There are many other videos on the matter if you’re also deeply invested in losing an afternoon. Some even caught on during the last Olympics in London. Unsurprisingly, the games are a boon for all kinds of Illuminati theorizers, from dabblers to hardcore enthusiasts.

Katelyn Hempstead of The Lizard People, a podcast during which she invites guests to try to convince her of the most popular and/or most bizarre conspiracy theories, tried to add some context to these videos. Though her show is comedic rather than scientific, Hempstead has noticed some trends after 22 episodes over 9 months. “These videos are fairly par for the course on Illuminati and secret-society theories, in terms of evidence and thoroughness,” she told VF.com in an e-mail on Monday. “From what I’ve seen, they tend to be heavy on imagery and light on analysis, and framed as ‘I’m not making an argument, just pointing out the suspicious evidence!‘”

Some of the videos, like [this one] (https://www.youtube.com/watch?v=MoMHRpAyXQI) by “The Vigilant Christian,” “follow the trend of cramming in every corollary theory they possibly can, from global warming to gene alteration to Satanism,” and each one tends to “spiral out from one hand gesture into the world-wide all-encompassing hegemonic domination by the elite.”

Hempstead often wonders in her work, ”What’s the advantage of having a member of your secret society basically yell ‘hey I’m part of a secret society!’ on international TV?”

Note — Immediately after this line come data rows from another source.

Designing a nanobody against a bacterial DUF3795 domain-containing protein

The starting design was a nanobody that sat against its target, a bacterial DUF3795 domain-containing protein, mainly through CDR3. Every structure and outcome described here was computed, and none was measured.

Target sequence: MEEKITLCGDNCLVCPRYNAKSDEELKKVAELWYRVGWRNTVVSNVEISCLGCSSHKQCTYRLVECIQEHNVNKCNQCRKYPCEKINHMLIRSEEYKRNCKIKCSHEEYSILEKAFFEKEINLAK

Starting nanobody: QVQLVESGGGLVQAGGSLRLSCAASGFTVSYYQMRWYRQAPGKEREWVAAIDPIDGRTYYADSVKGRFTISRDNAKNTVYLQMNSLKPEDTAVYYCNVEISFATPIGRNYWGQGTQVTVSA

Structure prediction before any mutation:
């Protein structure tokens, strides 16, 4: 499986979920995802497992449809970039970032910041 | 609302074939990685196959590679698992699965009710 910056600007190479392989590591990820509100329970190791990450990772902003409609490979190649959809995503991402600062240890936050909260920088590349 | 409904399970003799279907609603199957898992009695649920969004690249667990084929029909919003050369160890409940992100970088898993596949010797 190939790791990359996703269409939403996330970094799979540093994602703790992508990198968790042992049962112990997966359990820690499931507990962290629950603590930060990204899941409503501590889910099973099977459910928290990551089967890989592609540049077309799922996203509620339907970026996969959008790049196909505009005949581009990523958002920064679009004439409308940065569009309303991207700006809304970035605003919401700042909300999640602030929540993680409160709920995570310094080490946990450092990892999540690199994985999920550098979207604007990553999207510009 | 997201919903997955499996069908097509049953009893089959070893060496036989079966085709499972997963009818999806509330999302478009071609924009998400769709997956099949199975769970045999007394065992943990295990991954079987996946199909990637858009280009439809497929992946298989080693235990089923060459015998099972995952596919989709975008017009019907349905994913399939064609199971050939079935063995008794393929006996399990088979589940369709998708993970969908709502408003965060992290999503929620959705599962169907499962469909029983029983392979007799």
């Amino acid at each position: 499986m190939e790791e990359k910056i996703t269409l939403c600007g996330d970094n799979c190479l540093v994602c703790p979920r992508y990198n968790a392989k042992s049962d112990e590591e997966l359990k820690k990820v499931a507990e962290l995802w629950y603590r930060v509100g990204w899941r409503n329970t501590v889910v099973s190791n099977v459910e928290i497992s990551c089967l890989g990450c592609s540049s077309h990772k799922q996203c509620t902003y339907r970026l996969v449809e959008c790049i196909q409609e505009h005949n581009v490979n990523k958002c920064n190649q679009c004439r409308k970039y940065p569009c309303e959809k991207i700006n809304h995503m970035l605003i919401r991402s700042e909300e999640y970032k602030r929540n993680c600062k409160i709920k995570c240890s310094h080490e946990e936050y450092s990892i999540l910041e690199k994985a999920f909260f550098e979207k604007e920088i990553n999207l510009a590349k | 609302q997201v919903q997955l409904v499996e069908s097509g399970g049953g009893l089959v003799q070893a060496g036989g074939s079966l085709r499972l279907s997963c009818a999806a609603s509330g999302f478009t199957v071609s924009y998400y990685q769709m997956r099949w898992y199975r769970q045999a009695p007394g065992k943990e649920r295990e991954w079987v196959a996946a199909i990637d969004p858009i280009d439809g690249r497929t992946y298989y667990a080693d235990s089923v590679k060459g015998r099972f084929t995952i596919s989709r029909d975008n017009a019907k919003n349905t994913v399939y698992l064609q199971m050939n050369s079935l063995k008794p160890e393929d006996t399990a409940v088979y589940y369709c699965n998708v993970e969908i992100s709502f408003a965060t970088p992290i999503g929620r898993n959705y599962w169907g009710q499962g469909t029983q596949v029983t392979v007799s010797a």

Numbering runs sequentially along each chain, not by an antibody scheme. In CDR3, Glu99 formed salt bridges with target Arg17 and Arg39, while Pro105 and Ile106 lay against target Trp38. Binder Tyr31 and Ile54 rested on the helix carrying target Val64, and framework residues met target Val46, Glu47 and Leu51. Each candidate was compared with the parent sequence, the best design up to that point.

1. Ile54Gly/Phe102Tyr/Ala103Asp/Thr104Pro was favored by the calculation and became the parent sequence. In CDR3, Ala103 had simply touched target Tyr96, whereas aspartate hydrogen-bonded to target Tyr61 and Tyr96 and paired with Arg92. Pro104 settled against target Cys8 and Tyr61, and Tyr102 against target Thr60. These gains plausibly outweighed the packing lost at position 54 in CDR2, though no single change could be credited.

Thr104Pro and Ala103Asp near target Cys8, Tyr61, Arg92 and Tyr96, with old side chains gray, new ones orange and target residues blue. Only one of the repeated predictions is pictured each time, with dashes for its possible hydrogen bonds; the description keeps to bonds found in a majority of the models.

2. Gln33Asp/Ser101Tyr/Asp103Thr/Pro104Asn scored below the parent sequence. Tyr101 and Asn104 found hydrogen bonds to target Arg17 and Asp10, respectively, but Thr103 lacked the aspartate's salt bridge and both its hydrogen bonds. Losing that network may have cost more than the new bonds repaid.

“What is Real” has a go-to answer for that: “The best way I can put it is when a child is very young and parents spell out a word they don’t want the child to hear, and the child does not perceive what is being communicated because the child is not equipped with that knowledge yet. I see it kind of like that—symbol illiteracy—so it doesn’t matter if it’s shown right in front of the faces of the uninitiated. It’s simply a symbolic language that most of the masses are not privy to.”

So according to several theorists and at least one “pop-culture esoteric analyst,” there’s a decent chance that Usain Bolt is a member of a secret cabal that runs the entertainment, business, and political worlds. Just follow the hands, sheeple.